Clinical trial reg. no. ACTRN12612000369820, www.anzctr.org.au.
Article Information
Acknowledgments. The authors thank the volunteers for their participation. The authors gratefully acknowledge the work of the Clinical Research Team at the CSIRO, Animal, Food and Health Sciences (Ann McGuffin, Julia Weaver, and Vanessa Courage for coordinating the trial; Pennie Taylor, Janna Lutze, Paul Foster, Gemma Williams, Hannah Gilbert, and Fiona Barr for assisting in designing and implementing the dietary intervention; Lindy Lawson and Theresa Mckinnon for nursing expertise; Vanessa Russell, Cathryn Pape, Candita Dang, Andre Nikolic, and Sylvia Usher for performing the biochemical assays; Dr. Thomas Wycherley for conducting the DEXA scans; Julie Syrette for assisting with the data management; and Kylie Lange and Ian Saunders for assisting with the statistical analyses) and Luke Johnston and Annie Hastwell (Fit for Success, Adelaide, Australia), Kelly French, Jason Delfos, Kristi Lacey-Powell, Marilyn Woods, John Perrin, Simon Pane, Annette Beckette (SA Aquatic Centre & Leisure Centre, Adelaide, Australia), and Angie Mondello and Josh Gniadek (Boot Camp Plus, Adelaide, Australia) for conducting the exercise sessions.
Funding. This study was supported by National Health and Medical Research Council project grant 103415. J.T. was supported by a postgraduate research scholarship from the Agency for Science, Technology and Research (A*STAR).
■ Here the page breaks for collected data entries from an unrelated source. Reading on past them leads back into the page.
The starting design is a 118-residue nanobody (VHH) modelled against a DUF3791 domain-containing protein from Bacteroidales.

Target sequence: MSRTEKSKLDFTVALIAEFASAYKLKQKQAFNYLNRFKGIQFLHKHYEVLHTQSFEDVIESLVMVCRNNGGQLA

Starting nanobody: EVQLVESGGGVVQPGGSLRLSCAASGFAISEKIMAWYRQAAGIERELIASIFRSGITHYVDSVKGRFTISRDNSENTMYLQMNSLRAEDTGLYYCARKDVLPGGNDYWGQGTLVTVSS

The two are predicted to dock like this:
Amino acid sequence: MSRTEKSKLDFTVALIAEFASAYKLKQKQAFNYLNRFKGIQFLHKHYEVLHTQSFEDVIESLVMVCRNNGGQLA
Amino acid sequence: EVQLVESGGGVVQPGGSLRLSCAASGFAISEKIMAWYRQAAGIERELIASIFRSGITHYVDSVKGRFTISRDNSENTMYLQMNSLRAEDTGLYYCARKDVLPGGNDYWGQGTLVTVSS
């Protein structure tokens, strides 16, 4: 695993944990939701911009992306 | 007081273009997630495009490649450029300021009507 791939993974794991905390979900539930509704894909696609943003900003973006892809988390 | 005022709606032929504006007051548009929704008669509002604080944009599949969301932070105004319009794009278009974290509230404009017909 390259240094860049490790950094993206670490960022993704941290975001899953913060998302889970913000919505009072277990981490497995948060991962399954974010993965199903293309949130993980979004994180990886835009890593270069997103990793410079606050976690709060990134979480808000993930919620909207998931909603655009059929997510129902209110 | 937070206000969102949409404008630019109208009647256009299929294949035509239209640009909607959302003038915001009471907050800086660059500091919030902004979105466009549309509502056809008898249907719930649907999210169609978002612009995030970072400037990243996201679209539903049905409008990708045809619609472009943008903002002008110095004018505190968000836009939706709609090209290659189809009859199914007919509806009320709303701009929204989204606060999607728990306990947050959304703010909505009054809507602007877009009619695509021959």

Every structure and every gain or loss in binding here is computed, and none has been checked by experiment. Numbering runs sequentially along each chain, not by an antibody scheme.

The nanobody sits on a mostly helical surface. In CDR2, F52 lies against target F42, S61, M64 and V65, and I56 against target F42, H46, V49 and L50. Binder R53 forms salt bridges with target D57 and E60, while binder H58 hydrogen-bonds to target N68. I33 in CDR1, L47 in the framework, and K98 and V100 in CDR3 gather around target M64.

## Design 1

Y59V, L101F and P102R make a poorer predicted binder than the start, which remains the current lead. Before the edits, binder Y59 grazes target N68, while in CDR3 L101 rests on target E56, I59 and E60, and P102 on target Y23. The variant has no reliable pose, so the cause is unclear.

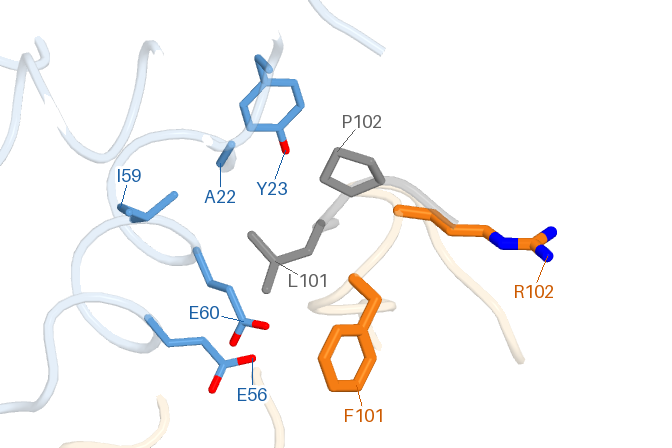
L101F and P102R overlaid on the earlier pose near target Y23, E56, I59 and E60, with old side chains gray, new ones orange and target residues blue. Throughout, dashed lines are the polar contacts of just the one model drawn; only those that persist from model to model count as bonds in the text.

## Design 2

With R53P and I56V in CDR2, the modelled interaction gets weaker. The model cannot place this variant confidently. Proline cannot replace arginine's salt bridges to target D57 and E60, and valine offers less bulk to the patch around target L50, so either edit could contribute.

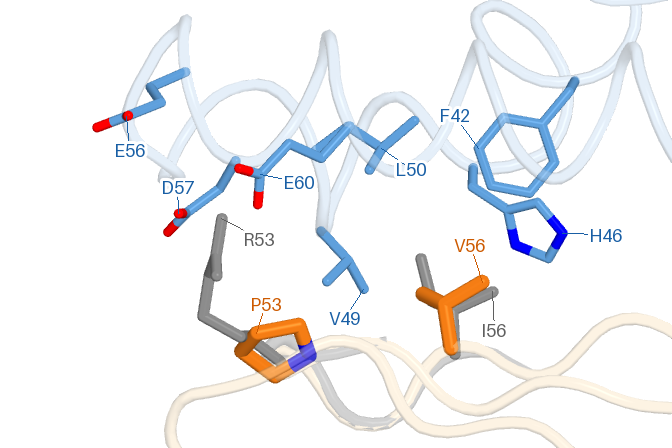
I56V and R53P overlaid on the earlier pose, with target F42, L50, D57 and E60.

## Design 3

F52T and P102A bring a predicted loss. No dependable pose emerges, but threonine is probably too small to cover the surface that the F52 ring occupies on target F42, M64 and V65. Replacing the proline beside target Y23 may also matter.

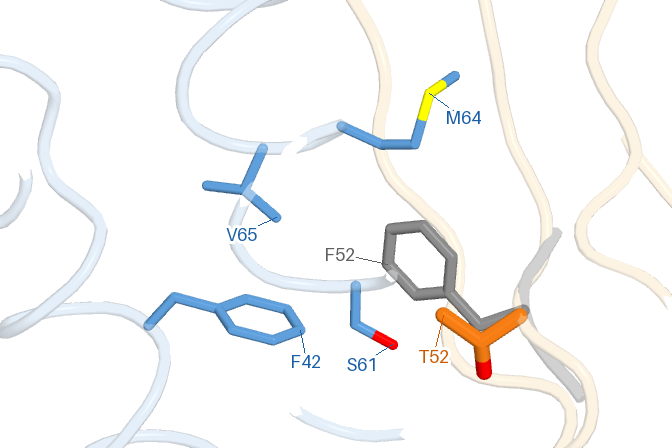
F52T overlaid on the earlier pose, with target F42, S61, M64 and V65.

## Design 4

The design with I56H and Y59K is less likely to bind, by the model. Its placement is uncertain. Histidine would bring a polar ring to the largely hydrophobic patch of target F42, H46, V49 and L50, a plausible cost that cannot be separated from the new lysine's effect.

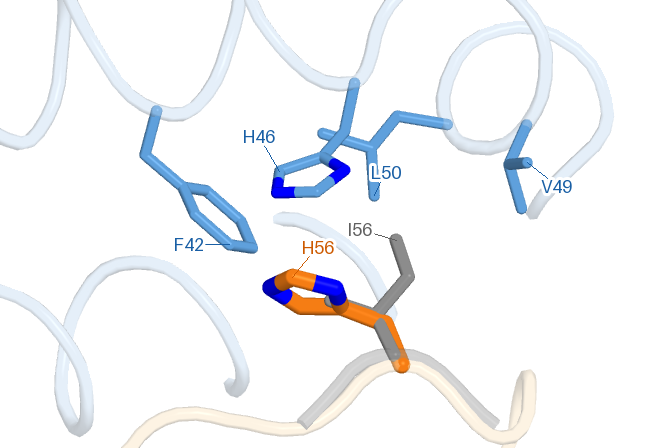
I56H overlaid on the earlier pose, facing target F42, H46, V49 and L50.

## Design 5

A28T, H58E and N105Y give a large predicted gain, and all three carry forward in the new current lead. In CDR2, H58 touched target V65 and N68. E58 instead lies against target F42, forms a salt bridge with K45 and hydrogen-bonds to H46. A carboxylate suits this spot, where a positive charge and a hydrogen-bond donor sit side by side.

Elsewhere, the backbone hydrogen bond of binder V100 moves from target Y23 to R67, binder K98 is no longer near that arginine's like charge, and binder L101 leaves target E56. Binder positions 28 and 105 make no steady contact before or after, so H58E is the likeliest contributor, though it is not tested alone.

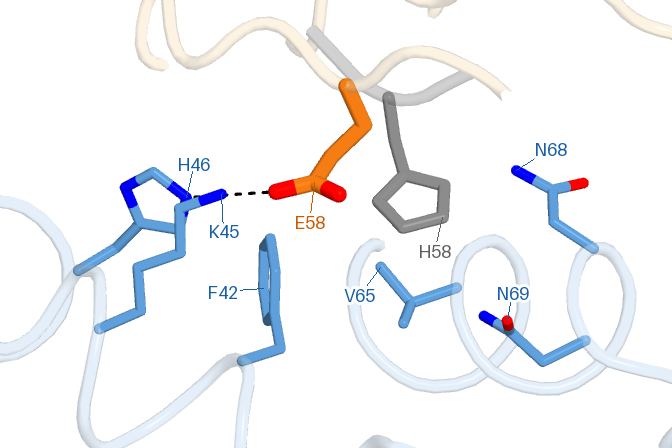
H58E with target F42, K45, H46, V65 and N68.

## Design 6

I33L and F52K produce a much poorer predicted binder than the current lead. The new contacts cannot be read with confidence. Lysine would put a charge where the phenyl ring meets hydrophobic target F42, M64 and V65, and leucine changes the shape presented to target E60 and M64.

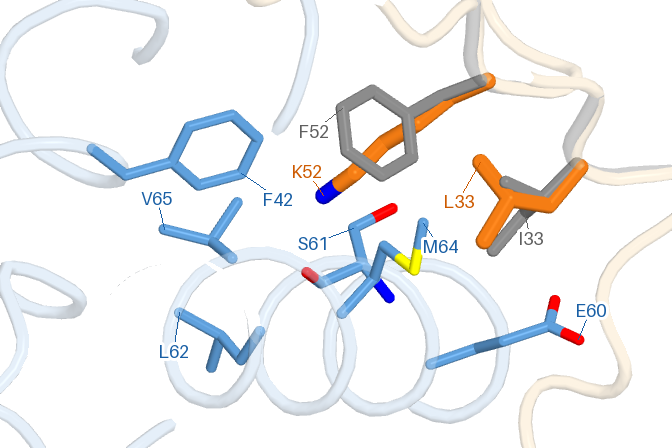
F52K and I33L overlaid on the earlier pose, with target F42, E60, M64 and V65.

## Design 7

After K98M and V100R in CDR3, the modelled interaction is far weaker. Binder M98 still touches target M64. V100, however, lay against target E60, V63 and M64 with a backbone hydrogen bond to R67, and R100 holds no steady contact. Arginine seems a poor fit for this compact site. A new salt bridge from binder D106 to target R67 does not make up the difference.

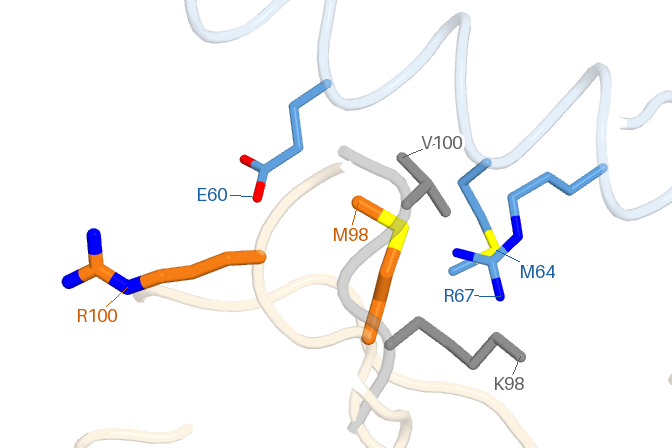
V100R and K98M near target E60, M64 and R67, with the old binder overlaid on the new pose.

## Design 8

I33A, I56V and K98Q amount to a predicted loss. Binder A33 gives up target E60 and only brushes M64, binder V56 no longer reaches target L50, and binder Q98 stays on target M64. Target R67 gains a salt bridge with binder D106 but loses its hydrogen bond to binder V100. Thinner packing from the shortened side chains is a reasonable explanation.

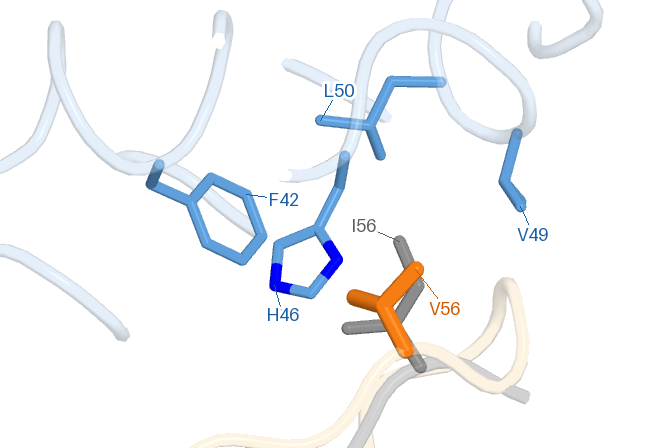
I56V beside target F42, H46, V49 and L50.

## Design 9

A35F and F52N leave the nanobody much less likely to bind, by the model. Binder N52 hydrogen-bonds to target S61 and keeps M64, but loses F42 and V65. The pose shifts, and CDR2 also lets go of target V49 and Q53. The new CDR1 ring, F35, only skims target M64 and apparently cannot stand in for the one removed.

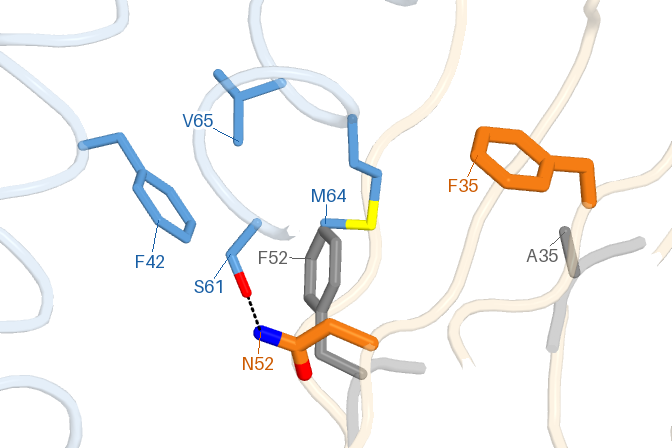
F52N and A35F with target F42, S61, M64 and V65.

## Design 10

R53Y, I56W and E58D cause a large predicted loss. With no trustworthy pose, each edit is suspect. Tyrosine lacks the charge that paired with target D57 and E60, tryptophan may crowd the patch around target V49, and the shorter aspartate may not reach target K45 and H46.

No sponsor or funding source had a role in the design or conduct of the study; collection, management, analysis, or interpretation of the data; or preparation, review, or approval of the manuscript.
Duality of Interest. No potential conflicts of interest relevant to this article were reported.
Author Contributions. J.T. conceived and designed the study, analyzed and interpreted data, and drafted the manuscript. N.D.L.-M., C.H.T., M.N., and J.D.B. conceived and designed the study, analyzed and interpreted data, critically revised the manuscript for intellectual content, obtained funding, and supervised the study. G.A.W. and W.S.Y. conceived and designed the study, analyzed and interpreted data, and critically revised the manuscript for intellectual content. G.D.B. conceived and designed the study, analyzed and interpreted data, drafted the manuscript, obtained funding, and supervised the study. All authors read and approved the final manuscript. G.D.B. is the guarantor of this work and, as such, had full access to all the data in the study and takes responsibility for the integrity of the data and the accuracy of the data analysis.
Prior Presentation. Some outcome data were presented at the International Diabetes Federation World Diabetes Congress 2013, Melbourne, Australia, 2–6 December 2013.